颜曦宁也是在知道前因后果后便想到了,所以才会无声安慰。
当然,楚瑾浔的仇已经报了一半。
当初,皇后见皇上独宠宸妃,表面上一派温婉大度,背地里使劲的阴私手段。
所以,他暗中下一盘大棋,又将军器监的案子翻出来,固然因为他做下的恶事太多,也同样是为了对付皇后。
现在皇后已死,还是死在亲生儿子手中,这仇也算报了一半了。
当天,楚瑾浔就进宫了。
看着还很虚弱的他,永熙帝好一顿勉励。
楚瑾浔神色很是惶恐的样子:“父皇,儿子从没接触过朝政,也没有临朝听政过,对这些事一窍不通啊。”
永熙帝心情甚好,难得的一副慈父形象,笑容温和慈爱:“朕知道,临时将这重担压在你的肩头,确实有些匆促了,但朕信吾儿,定能很快上手的。”

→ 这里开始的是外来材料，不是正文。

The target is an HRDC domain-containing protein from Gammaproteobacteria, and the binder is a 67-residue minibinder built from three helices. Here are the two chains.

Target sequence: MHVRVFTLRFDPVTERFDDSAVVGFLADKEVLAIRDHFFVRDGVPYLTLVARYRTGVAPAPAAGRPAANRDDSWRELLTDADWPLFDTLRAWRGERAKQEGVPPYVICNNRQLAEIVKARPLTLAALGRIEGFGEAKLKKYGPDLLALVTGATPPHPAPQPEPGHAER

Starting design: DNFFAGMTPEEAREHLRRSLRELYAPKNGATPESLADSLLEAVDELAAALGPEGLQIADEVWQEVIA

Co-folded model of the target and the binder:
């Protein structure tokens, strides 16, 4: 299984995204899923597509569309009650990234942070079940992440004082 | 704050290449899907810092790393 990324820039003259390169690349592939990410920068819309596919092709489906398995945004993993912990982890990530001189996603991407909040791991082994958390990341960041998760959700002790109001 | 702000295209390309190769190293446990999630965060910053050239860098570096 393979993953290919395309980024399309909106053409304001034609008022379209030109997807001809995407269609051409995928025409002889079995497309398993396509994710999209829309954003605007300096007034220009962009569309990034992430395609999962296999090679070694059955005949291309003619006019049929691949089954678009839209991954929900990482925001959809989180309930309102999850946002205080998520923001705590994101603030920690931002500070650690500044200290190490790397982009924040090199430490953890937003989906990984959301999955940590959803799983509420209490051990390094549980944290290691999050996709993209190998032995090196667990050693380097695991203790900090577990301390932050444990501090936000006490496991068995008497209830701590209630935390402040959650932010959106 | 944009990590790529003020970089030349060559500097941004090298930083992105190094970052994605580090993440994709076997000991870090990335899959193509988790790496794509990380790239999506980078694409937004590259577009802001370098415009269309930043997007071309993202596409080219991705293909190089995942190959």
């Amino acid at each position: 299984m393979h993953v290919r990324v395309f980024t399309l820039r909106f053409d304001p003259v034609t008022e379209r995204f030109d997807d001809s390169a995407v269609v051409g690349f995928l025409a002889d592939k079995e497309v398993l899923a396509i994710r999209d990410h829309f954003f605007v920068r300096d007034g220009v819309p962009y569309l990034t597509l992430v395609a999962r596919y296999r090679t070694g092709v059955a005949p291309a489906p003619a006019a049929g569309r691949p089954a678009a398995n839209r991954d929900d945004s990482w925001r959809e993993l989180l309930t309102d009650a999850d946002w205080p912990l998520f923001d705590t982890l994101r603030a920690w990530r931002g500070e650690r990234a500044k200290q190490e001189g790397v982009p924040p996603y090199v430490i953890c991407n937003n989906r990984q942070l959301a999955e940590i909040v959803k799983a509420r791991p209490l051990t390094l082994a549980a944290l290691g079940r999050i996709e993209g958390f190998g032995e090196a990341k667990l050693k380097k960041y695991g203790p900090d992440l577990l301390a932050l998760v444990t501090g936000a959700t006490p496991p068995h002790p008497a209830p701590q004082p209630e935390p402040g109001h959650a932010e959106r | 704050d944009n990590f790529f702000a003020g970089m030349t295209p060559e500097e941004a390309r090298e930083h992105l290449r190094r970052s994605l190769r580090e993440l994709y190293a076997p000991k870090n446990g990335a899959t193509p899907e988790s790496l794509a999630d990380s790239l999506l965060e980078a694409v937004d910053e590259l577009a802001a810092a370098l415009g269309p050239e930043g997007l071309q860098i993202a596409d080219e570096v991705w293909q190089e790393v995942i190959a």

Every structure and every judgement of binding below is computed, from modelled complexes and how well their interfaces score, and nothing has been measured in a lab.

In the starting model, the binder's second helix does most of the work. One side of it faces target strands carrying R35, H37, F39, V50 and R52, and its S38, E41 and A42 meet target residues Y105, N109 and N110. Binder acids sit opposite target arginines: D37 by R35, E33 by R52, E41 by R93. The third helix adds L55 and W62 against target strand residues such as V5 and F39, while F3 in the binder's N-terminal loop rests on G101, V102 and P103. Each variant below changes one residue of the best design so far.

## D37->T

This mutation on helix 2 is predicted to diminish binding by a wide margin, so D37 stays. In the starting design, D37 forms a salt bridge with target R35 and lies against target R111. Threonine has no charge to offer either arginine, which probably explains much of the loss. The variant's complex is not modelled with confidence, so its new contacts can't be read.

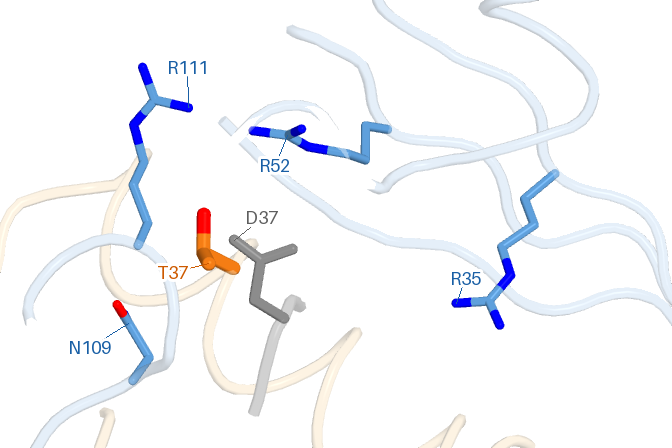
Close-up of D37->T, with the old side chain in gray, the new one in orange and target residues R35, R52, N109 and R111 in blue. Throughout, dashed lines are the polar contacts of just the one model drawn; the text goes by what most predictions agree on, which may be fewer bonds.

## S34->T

他还详细的传授了一些帝王之道一些国策,还有一些朝中的情形,以及可能面临的困难。
“瑾浔,你是个聪明孩子。以前你身子骨不好,虽然朕对你寄予厚望,也不能让你太过劳神,如今你身子大好了,朕也放心了。以后朕与你父子同心协力,建万世基业,定让南夏国祚永昌!”
他留了楚瑾浔在宫中用午膳,又留了他用晚膳。
这一刻,他恨不得把所有的朝政之事全都灌注进楚瑾浔的脑海之中。
一直到天色将黑,才放人。
让楚瑾浔走时,他还说:“瑾浔,如今你已经是太子了,太子理当正位东宫。明日你便与你的王妃搬到东宫来吧!”

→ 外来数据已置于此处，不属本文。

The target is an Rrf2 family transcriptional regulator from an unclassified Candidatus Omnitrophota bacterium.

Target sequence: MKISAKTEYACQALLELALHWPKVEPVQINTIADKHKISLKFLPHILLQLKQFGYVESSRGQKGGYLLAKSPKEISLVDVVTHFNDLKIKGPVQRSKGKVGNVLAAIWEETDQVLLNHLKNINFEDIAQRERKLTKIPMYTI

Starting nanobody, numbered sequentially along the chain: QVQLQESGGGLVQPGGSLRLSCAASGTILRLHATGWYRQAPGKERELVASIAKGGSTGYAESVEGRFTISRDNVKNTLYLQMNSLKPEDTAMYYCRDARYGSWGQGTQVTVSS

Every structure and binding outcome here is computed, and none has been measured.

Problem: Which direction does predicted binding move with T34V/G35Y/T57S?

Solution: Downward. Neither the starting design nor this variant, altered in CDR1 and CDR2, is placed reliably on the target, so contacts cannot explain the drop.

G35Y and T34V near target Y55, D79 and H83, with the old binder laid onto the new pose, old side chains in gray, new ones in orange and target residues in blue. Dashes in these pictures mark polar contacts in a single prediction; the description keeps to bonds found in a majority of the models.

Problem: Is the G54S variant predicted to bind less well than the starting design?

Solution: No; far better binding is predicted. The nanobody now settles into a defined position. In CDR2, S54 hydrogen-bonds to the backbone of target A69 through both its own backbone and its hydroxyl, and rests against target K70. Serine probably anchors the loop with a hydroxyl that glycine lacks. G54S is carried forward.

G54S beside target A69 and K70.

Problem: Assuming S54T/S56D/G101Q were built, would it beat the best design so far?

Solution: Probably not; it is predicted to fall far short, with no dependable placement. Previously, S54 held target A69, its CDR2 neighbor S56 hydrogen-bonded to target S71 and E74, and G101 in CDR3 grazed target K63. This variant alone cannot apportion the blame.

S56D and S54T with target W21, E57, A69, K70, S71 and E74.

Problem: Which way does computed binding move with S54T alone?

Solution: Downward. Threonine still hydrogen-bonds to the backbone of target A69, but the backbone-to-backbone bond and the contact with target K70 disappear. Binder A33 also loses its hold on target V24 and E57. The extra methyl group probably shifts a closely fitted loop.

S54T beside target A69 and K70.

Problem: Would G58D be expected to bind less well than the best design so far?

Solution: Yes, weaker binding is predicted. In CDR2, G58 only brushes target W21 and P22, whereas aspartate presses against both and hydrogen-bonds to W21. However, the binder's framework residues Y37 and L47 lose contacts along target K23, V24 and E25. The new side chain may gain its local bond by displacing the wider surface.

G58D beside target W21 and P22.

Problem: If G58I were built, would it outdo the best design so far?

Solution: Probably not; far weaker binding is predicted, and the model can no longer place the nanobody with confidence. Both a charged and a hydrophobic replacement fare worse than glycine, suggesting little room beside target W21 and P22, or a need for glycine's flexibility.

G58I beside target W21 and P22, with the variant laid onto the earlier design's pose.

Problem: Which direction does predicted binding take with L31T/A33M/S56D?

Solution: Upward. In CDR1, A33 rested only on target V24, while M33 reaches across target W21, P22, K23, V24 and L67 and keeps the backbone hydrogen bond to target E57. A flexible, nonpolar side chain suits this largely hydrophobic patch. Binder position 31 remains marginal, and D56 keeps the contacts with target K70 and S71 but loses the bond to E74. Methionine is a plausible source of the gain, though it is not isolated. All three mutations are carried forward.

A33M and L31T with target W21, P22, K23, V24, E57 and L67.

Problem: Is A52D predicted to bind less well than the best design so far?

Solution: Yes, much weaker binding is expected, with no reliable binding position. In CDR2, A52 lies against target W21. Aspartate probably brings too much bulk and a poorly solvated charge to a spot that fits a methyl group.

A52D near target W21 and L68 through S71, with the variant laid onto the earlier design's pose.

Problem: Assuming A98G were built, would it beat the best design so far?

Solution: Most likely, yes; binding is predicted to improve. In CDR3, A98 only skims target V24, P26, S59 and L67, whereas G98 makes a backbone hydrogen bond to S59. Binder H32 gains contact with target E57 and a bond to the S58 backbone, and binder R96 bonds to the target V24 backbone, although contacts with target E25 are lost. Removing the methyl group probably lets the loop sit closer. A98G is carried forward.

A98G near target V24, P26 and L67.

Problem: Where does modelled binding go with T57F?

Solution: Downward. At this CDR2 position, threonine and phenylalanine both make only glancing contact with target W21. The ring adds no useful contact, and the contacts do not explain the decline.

“父皇,太子册立之礼还没有举行,等举行过后再搬到东宫可好?”
永熙帝十分好说话,慈祥地说:“都依你!也不必太过拘泥于形式,圣旨已下,你是当仁不让的太子,就算你即刻入住东宫,谁也不能置喙半句!”
“是,父皇!”
永熙帝心情很不错。
原本将楚瑾浔立为太子,他也略有些担心,毕竟这位一直都与药罐为伍,怕是没有什么精力去理会别的事。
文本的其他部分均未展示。